Improving the Thermoelectric Performance of Solution-Processed Polymer Nanocomposites by Introducing Platinum Acetylides with Tailored Intermolecular Interactions

Abstract Hybrid thermoelectric (TE) materials incorporated with the conjugated polymers and single-walled carbon nanotubes (SWCNTs) are promising to decouple the intractable interrelation of the key TE parameters, and therefore yield considerable composites for solution-processable flexible TE generators. However, the disordered intermolecular interactions and inefficient overlap of the frontier molecular orbitals between the polymer backbones and the SWCNTs largely degenerate the TE properties of the composites. Herein, we demonstrate an efficient strategy to regulate their intermolecular π-π interactions by introducing heavy metal atoms (platinum) along with tailored π-ligands to reconstruct the main chain of the incorporated polymers.
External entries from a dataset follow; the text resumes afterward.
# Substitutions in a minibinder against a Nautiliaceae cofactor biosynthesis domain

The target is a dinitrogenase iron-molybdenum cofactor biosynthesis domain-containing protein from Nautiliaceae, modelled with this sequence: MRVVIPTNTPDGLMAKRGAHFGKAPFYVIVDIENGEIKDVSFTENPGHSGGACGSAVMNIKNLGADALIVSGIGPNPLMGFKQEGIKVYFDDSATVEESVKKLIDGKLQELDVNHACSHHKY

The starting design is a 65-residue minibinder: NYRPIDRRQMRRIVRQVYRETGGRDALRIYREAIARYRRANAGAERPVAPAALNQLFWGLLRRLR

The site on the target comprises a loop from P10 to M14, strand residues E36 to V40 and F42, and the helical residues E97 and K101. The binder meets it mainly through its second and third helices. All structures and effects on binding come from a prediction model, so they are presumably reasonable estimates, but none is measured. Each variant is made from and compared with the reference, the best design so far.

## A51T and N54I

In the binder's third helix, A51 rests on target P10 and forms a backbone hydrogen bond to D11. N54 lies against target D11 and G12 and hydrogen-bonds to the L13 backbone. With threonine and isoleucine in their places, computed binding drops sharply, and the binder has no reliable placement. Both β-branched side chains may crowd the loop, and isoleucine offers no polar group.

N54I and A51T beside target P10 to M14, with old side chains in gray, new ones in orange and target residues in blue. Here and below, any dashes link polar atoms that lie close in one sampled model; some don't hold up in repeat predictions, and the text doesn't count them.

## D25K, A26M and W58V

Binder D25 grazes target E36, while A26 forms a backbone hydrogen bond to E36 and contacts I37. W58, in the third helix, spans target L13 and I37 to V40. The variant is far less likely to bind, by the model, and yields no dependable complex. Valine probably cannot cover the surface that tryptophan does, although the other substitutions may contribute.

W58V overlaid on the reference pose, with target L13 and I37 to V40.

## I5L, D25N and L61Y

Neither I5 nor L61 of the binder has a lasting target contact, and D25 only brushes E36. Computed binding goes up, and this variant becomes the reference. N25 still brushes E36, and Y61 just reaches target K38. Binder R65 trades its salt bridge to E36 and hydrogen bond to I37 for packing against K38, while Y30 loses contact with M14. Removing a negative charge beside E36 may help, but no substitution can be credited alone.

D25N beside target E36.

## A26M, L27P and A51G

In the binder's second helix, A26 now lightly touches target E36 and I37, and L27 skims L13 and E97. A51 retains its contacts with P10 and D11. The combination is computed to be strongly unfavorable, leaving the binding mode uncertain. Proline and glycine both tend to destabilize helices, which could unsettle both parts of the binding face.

Consequently, both the calculated binding energy and the observed Dexter energy transfer process between the SWCNTs and the polymers are remarkably increased with the insertion of platinum, indicating significantly enhanced π-π interactions between the two. Meanwhile, their self-aggregation can be effectively restrained by the large steric hindrance groups of tributyl phosphine ligands synchronously. Therefore, a high power factors of over 464 μW m−1 K−2 (r.t.) and a high output power approaching to 2200 nW (ΔT = 70 K, 10 legs) can be achieved by the P(HTh-Pt)/SWCNT-based TE generators, which is almost two times as high as the homologous P3HT one without platinum.